L’intérêt desdites mesures standardisées est donc bien rendre évaluable le niveau des acquis des élèves à différents moments de leur scolarité et surtout de leur évolution dans le temps, afin d’aider au mieux chacun selon un parcours d’accompagnement personnalisé pour garantir la réussite de tous. C’est un gage de développement personnel et professionnel.

Ainsi la psychométrie apporte à la fois une dimension scientifique de validation à la perception empirique, mais également un critère de reproductibilité et de transmission aux familles, aux enseignants et aux confrères, parfois dans des disciplines connexes. Les questions qui persistent sont de savoir comment améliorer lesdits tests et déceler des (micro-)éléments pertinents dans le cadre d’une analyse unifiée ?

Vers une approche unifiée et solidaire qui soit centrée sur l’humain ?

Avec l’avènement du nouveau tournant technologique majeur représenté par l’IA, certaines entreprises françaises et surtout outre-Atlantique se sont lancées dans une conquête collective au service des apprenants et de la société de demain, dépourvue de biais et proactive. L’action coordonnée des experts en neuropsychologie et en pédagogie coordonnée par l’IA dans le quotidien éducatif (à domicile et à l’école) semble ouvrir des perspectives de bouleversement majeur. Le postulat est qu’une telle coordination synergique autour d’évaluations psycho-éducatives co-construites, peu onéreuses et facilement accessibles, favoriserait massivement la pré-détection, et à défaut l’accompagnement de chacun. Le corollaire serait la réduction des coûts de dépistage pour les familles et notre système de santé, ainsi que la mise en application massive des principes de l’éducation inclusive. De manière asynchrone, les enseignants et les familles seraient les premiers à bénéficier d’un retour sur l’évolution des compétences de leur enfant, leur permettant de s’ajuster en conséquence sans délai.
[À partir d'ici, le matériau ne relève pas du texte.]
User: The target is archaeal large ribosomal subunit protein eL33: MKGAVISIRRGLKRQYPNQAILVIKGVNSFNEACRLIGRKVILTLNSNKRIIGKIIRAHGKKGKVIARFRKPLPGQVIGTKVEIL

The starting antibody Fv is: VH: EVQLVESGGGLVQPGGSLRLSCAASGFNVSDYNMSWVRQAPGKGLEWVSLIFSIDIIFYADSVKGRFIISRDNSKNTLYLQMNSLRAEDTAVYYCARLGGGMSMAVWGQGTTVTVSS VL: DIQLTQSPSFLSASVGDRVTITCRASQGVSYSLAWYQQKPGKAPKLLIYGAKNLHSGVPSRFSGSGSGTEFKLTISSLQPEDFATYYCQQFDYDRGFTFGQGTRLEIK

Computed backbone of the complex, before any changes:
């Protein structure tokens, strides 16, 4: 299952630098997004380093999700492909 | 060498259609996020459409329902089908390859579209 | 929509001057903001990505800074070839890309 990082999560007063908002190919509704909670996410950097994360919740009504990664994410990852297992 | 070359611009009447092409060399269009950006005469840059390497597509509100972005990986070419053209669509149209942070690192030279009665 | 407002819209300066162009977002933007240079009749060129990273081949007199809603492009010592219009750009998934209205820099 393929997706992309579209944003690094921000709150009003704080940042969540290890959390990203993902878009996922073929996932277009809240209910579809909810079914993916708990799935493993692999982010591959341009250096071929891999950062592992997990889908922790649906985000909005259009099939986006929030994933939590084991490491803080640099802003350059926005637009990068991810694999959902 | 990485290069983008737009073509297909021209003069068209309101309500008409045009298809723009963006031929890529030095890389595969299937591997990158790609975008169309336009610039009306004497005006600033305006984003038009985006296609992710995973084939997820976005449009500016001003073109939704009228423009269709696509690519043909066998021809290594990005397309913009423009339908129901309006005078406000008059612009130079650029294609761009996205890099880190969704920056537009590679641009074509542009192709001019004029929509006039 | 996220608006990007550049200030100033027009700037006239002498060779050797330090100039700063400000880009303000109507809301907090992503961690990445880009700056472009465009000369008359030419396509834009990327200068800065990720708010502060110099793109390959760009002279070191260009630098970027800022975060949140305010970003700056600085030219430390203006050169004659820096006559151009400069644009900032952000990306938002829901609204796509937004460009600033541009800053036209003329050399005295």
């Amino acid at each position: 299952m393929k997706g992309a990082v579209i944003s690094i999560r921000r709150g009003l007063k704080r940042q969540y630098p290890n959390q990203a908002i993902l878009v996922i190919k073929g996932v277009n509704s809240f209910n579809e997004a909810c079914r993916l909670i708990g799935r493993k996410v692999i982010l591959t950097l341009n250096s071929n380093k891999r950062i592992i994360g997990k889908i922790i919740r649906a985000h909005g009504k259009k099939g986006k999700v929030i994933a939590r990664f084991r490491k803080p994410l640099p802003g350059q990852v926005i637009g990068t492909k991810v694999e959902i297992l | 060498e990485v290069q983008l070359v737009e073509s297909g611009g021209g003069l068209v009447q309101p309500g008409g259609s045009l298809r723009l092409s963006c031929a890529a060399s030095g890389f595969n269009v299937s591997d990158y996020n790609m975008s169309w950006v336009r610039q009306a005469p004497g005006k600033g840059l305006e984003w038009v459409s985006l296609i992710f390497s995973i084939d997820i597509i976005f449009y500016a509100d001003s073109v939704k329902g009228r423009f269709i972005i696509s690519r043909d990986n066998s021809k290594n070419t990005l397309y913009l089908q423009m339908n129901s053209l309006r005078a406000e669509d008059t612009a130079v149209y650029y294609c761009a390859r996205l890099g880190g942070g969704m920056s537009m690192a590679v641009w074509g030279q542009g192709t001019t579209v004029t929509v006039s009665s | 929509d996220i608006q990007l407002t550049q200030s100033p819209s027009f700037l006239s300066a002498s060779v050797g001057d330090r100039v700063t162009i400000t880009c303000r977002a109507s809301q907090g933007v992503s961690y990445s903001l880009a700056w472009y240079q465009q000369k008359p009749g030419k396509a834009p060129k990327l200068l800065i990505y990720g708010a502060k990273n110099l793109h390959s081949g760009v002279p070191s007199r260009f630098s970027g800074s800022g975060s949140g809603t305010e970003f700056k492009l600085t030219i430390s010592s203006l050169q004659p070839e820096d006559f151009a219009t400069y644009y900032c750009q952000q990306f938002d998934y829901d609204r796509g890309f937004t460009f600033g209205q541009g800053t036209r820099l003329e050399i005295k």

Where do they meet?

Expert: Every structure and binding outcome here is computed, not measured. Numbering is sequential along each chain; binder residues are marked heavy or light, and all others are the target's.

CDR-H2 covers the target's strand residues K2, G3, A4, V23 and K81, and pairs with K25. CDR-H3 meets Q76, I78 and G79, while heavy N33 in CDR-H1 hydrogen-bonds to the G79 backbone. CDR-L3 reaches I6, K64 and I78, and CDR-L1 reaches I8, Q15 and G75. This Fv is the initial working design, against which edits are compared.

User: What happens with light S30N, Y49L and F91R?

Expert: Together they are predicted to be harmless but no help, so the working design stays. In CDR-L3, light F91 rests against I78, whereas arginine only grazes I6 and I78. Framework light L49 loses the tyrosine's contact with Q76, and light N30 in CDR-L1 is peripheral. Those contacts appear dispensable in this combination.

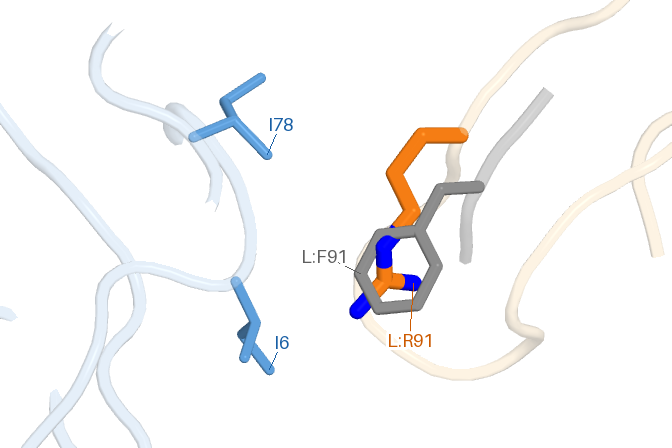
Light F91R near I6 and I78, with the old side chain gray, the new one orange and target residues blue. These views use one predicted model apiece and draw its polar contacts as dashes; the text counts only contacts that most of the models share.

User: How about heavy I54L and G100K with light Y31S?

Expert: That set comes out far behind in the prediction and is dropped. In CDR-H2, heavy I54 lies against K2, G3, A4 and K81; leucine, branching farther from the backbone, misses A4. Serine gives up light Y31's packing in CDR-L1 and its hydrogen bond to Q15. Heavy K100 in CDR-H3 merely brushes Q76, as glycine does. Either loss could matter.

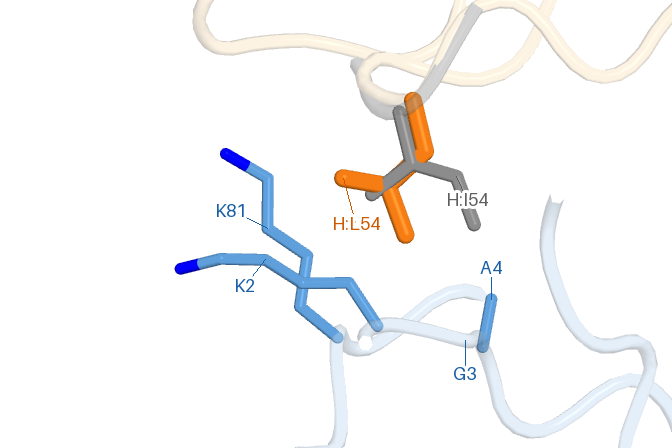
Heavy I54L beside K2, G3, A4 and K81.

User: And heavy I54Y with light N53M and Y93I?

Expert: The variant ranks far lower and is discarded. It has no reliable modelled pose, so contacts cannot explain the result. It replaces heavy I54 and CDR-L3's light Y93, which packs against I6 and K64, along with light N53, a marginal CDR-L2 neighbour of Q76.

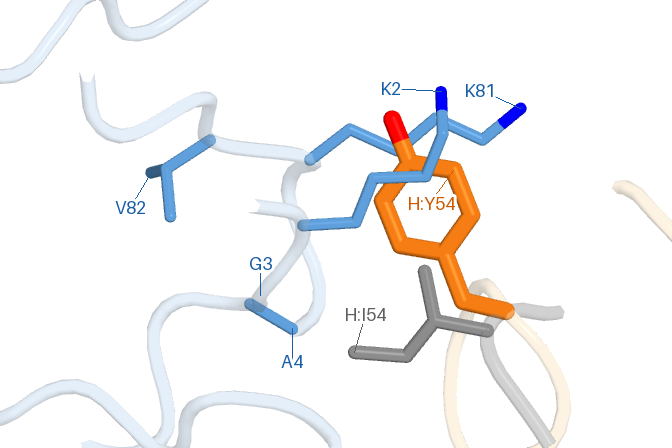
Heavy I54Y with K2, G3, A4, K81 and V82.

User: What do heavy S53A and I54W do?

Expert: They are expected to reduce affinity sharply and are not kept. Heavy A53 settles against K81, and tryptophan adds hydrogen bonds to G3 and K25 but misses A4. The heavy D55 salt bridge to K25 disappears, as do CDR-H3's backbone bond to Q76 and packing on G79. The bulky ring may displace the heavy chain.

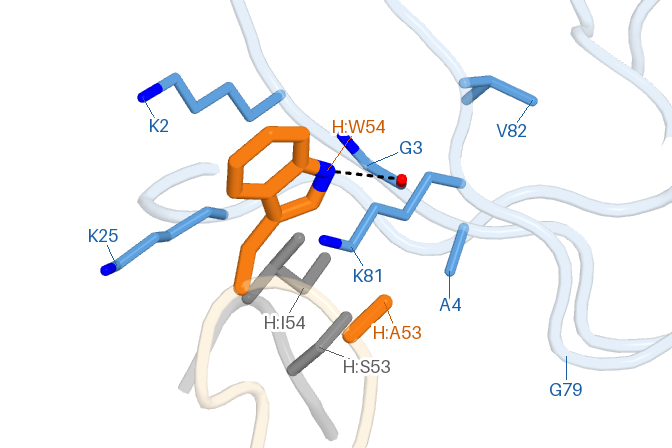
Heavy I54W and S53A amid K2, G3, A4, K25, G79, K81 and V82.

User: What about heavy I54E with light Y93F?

Le courant de pensée « Human-Centered AI », promu par les spécialistes de l’IA, encourage une utilisation de l’IA basée sur la pensée humaine, afin de garantir une utilisation augmentée des compétences humaines plutôt que de la remplacer. C’est précisément ce type d’approche hybride, à la fois probante, méritocratique et solidaire, que nous devons soutenir pour renforcer notre système éducatif. Mais alors, sachant que notre pays compte déjà des champions de l’IA, de la psychométrie et de l’éducation nécessaires à la mise en place de telles solutions, pourquoi l’émergence de ces solutions est-elle si complexe ?
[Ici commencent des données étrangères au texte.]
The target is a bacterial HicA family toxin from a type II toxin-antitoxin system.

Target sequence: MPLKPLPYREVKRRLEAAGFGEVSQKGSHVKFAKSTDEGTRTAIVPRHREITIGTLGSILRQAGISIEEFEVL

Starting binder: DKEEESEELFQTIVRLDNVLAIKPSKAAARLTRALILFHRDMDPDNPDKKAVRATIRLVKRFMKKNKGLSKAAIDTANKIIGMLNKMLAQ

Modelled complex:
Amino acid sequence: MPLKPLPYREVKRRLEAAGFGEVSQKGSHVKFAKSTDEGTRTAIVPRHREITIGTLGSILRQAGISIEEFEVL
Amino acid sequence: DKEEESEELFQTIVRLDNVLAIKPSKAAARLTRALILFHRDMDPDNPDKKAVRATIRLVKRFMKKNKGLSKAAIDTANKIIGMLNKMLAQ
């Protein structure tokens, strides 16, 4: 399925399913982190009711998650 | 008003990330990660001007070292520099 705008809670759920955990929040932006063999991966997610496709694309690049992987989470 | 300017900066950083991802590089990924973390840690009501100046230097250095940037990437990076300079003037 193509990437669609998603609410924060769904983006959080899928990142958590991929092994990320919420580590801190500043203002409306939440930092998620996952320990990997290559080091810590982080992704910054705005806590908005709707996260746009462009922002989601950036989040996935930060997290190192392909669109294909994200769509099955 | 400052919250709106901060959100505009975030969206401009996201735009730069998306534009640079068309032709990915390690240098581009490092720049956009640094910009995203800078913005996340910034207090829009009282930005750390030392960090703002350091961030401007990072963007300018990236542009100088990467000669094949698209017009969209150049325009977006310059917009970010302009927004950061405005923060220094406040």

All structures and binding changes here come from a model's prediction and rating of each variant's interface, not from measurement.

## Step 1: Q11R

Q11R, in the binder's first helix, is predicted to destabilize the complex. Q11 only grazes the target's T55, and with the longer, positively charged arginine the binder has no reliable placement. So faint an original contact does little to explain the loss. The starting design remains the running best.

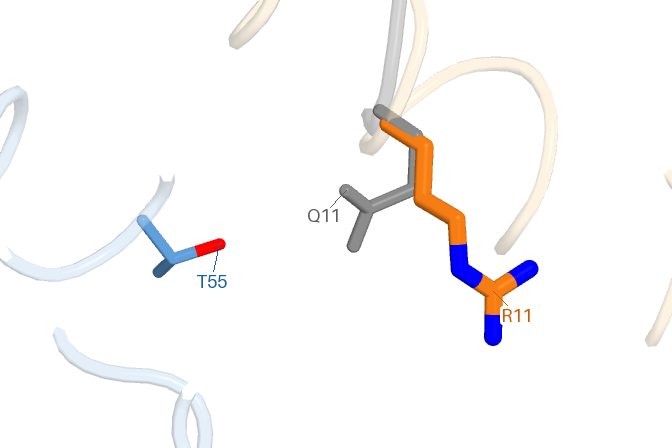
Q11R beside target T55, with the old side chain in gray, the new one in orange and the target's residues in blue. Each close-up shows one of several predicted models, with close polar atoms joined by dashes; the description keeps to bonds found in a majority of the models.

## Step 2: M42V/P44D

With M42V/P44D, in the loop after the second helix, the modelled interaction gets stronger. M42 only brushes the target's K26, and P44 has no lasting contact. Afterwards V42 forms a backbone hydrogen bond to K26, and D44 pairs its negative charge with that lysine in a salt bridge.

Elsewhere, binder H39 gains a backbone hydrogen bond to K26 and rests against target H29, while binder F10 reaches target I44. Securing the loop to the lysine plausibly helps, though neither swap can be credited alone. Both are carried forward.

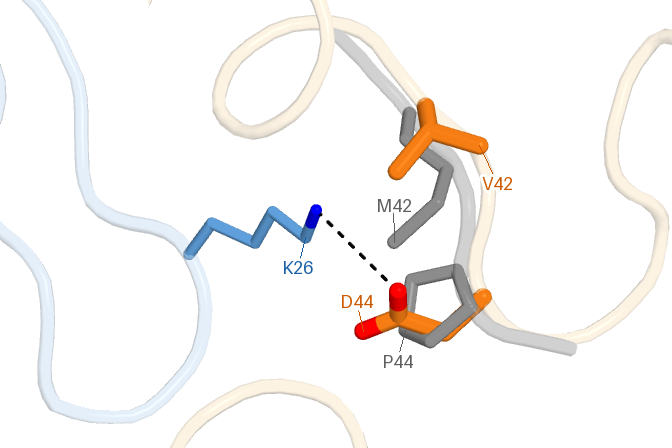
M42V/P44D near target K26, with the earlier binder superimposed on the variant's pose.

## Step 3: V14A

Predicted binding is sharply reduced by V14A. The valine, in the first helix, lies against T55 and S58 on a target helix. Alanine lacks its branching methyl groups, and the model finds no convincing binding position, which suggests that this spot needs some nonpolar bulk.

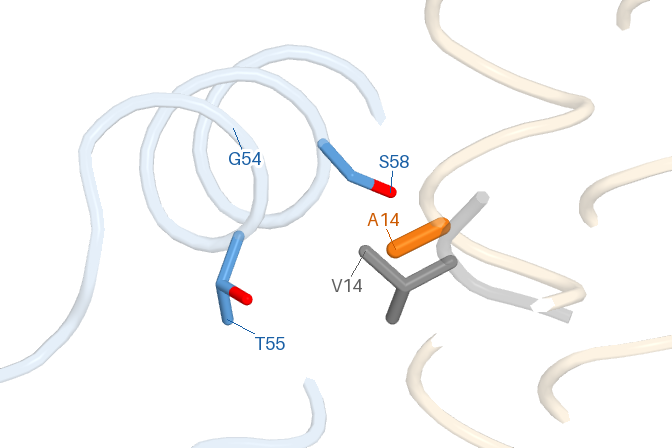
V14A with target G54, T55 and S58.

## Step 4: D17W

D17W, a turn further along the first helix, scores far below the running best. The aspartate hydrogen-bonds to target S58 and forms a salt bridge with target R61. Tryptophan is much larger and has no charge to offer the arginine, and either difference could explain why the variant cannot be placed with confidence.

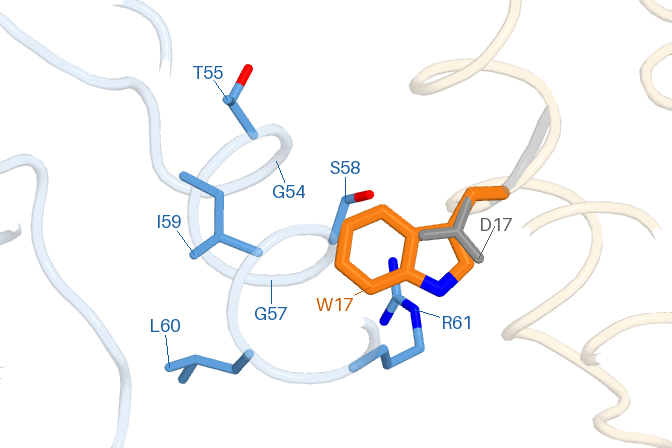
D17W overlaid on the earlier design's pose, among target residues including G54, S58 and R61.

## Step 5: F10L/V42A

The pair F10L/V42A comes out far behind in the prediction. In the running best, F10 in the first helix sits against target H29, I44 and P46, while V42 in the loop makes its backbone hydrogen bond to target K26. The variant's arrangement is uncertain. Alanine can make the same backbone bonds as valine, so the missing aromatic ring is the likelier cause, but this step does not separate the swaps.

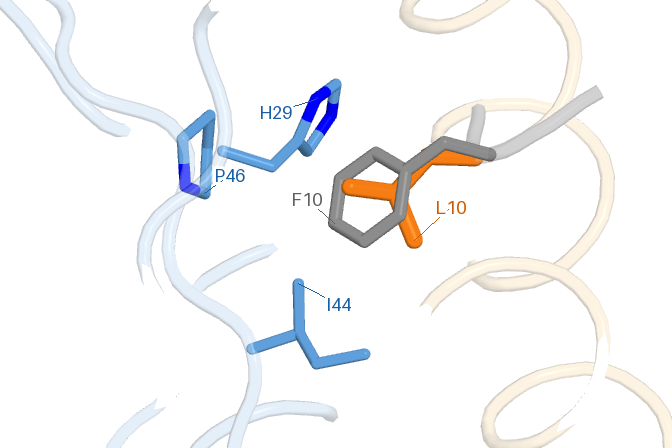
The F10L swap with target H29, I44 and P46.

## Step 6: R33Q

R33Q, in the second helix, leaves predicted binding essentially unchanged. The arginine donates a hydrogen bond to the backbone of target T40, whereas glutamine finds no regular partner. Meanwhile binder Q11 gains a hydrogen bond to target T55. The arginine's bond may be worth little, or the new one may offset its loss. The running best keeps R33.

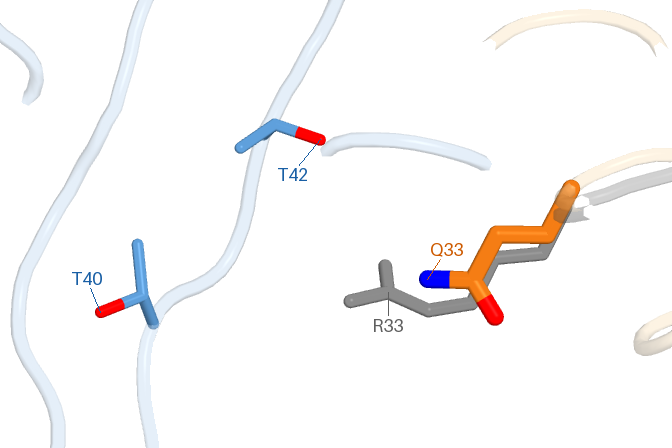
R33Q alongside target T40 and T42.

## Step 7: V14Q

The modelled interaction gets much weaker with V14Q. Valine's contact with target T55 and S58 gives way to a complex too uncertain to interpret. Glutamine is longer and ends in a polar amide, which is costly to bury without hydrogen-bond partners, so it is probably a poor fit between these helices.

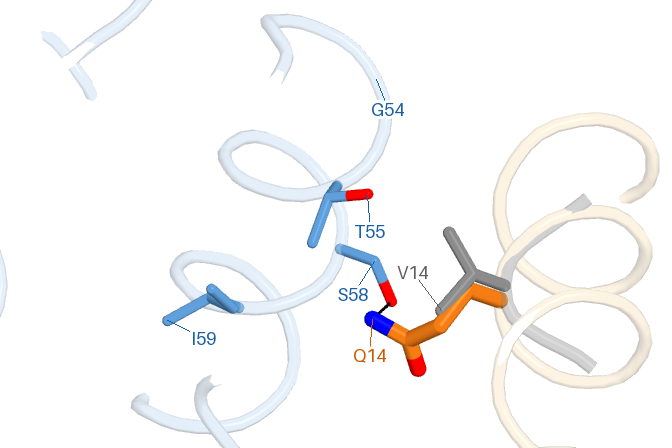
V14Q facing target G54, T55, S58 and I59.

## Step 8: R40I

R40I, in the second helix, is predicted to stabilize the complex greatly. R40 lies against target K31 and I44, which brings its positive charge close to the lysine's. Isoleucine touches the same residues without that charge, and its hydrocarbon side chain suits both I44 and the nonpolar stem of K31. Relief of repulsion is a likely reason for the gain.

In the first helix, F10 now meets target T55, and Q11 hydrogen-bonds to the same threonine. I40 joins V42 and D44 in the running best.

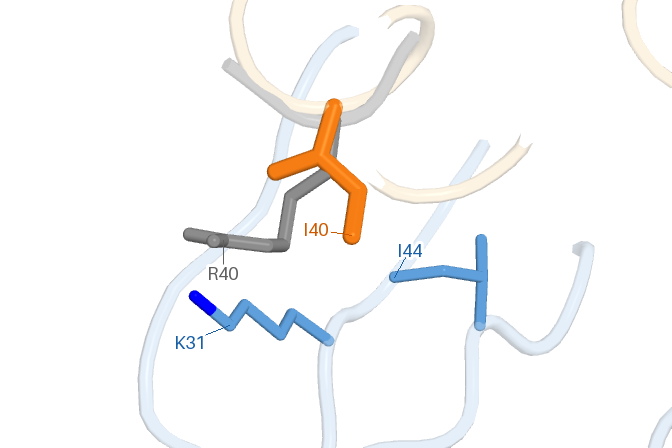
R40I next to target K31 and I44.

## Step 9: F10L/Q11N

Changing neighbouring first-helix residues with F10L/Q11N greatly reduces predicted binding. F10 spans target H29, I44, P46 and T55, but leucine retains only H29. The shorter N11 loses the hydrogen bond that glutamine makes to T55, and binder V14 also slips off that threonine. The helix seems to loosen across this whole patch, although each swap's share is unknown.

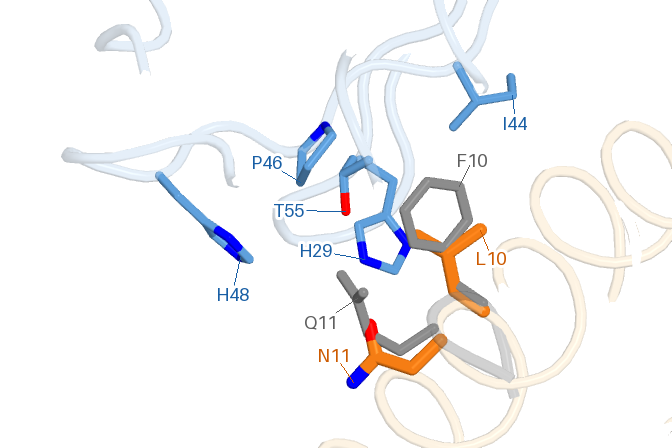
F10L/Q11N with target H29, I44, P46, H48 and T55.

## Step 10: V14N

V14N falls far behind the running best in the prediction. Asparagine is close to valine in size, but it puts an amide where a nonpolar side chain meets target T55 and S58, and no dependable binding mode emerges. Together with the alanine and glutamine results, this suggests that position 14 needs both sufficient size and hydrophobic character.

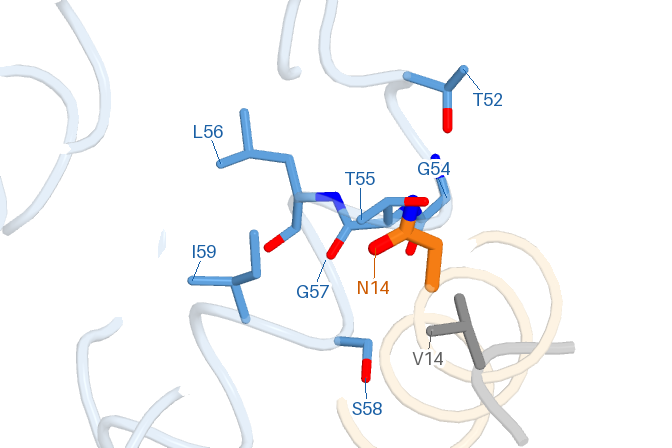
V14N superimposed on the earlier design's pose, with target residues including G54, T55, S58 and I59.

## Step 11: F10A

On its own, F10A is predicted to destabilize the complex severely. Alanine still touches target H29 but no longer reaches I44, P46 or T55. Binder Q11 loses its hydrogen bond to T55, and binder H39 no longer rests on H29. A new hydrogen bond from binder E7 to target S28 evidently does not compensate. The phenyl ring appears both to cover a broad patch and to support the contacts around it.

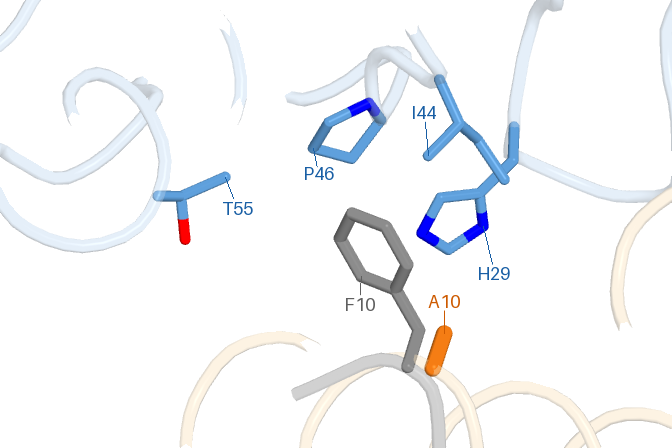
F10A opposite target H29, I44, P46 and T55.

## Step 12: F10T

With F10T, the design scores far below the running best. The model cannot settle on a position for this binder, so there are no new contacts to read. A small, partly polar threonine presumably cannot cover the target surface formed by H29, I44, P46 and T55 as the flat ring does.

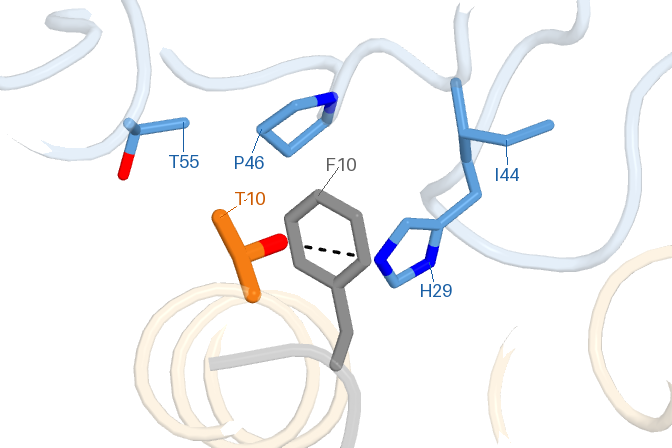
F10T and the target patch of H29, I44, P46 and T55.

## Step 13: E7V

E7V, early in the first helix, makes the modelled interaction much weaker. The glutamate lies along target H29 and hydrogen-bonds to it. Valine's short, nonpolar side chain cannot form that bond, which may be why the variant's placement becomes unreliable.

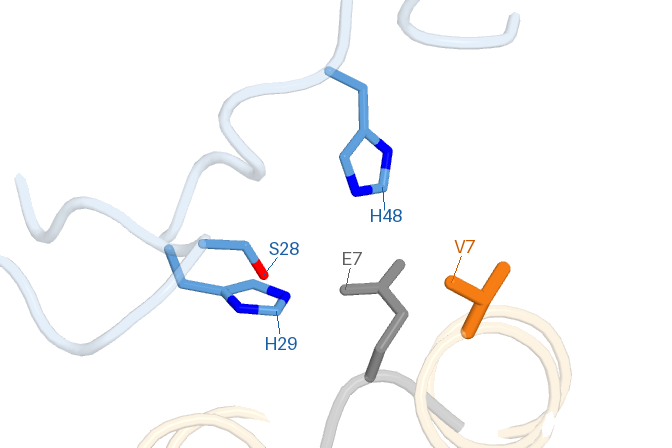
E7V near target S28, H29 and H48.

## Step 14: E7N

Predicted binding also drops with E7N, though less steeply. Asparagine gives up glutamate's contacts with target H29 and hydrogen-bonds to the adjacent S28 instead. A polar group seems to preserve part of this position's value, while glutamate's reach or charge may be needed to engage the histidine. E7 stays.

Oui, il existe des personnes d’exception, « compréhensive(s) » de toutes disciplines sur lesquelles s’appuyer d’ores et déjà. Ils défendent l’école et la société inclusive, chères à la République. Des enseignants, armés de pragmatisme, préparent le terrain pour l’avenir malgré des ressources limitées et nourrissent l’espoir d’outils plus efficaces à l’avenir. Des experts de la psychométrie s’investissent, dont un d’entre eux participe humblement à cette tribune, font le choix de se battre pour faire progresser nos outils et sont prêts à ouvrir la voie d’une collaboration utile.

Sur un air de Goldman, ces perles rares à l’aide de « temps, de talent et du cœur » changent effectivement la vie des familles qui croisent leur chemin, tout en insufflant un profond respect pour la République et les disciplines qu’ils incarnent.

Tribune co-rédigée avec un neuro-psychologue partenaire, expert IEA.